**Aim of the task:** Starting with the first line of the data that follows, transcribe every line verbatim until the line containing "The binder is" has been transcribed.

**Raw data:**
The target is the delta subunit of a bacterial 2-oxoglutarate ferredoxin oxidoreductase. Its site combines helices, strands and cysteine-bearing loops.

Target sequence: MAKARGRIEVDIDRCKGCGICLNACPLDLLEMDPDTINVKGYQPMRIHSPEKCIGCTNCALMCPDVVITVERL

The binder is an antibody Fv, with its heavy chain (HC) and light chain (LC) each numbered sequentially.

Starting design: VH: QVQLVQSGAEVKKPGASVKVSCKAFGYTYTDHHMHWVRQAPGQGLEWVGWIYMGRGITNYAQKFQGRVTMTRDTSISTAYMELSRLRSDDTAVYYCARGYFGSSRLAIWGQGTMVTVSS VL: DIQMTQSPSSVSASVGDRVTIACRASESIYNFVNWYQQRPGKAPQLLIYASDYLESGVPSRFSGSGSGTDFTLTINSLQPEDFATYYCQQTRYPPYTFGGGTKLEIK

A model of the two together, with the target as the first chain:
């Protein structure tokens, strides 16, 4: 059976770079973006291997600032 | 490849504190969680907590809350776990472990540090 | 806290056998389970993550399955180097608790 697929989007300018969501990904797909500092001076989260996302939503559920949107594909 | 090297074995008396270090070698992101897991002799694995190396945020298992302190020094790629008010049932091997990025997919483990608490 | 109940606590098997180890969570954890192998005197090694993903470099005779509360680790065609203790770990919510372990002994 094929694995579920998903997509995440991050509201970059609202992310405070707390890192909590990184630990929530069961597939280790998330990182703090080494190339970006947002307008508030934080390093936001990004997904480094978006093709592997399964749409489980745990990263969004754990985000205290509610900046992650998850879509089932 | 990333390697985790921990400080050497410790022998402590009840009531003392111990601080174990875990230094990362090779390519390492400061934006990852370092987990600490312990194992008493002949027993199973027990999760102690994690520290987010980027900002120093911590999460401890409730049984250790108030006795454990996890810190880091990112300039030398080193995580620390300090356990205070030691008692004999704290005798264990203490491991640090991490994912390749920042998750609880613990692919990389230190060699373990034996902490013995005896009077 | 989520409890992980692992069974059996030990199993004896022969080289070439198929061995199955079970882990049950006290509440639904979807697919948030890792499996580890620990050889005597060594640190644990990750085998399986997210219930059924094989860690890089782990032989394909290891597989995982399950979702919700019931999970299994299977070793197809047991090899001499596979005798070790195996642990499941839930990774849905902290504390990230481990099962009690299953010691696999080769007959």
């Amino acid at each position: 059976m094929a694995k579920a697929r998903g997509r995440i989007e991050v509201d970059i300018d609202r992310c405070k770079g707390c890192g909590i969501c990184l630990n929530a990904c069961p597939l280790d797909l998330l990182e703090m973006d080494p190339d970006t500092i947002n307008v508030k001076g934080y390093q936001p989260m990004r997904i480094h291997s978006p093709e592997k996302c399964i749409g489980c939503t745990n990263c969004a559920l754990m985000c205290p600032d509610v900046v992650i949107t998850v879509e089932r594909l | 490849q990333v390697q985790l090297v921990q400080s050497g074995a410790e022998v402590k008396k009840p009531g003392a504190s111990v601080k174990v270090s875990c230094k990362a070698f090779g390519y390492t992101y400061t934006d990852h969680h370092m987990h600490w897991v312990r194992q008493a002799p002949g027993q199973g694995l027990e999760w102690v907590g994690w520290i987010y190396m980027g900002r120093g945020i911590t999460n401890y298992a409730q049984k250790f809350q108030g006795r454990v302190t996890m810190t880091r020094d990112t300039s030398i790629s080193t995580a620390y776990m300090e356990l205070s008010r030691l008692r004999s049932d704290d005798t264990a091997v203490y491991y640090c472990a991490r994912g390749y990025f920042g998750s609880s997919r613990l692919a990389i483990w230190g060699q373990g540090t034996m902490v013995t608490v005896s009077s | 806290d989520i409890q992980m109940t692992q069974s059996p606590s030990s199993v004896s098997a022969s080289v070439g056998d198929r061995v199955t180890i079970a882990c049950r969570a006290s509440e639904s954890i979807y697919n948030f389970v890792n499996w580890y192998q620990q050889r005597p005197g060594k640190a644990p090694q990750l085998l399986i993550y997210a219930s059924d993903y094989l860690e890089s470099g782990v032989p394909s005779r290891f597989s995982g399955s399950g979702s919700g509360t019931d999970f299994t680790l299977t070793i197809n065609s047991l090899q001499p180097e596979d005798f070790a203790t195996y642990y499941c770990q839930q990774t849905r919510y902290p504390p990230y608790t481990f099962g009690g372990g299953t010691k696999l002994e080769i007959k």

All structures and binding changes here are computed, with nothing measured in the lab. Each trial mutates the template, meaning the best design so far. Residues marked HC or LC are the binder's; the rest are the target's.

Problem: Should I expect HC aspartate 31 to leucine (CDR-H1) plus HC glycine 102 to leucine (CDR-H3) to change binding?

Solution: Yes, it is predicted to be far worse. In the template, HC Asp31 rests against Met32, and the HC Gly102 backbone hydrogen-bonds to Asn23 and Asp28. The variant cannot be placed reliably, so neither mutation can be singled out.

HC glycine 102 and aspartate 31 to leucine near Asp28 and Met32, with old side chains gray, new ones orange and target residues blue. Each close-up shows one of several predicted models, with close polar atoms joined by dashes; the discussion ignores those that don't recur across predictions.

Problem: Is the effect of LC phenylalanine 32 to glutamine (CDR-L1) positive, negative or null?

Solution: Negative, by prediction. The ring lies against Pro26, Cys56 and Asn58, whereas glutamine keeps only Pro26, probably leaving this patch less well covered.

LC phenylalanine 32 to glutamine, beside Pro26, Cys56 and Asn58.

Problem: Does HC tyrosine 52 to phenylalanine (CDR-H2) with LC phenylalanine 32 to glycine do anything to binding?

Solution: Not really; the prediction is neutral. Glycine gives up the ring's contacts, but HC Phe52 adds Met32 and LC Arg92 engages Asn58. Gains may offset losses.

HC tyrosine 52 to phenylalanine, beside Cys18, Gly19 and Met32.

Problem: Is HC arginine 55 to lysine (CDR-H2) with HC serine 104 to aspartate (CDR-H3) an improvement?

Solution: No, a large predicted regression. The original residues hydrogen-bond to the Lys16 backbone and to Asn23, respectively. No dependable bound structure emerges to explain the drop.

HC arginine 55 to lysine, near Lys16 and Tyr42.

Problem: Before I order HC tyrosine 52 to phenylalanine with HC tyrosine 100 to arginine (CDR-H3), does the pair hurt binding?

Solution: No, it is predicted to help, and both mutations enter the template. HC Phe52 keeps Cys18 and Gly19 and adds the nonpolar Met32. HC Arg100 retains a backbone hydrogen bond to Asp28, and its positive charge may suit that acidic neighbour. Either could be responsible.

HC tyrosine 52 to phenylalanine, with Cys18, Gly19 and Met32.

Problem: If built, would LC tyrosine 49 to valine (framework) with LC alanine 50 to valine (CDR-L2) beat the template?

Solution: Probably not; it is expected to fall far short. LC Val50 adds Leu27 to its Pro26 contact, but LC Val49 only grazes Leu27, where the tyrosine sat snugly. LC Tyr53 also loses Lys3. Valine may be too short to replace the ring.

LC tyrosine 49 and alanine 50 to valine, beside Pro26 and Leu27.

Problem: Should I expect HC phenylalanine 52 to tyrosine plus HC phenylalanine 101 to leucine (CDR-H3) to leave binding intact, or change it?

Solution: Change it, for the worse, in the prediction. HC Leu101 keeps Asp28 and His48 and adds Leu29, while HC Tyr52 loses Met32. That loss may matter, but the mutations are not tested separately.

**Problem solution:**
The target is the delta subunit of a bacterial 2-oxoglutarate ferredoxin oxidoreductase. Its site combines helices, strands and cysteine-bearing loops.

Target sequence: MAKARGRIEVDIDRCKGCGICLNACPLDLLEMDPDTINVKGYQPMRIHSPEKCIGCTNCALMCPDVVITVERL

The binder is an antibody Fv, with its heavy chain (HC) and light chain (LC) each numbered sequentially.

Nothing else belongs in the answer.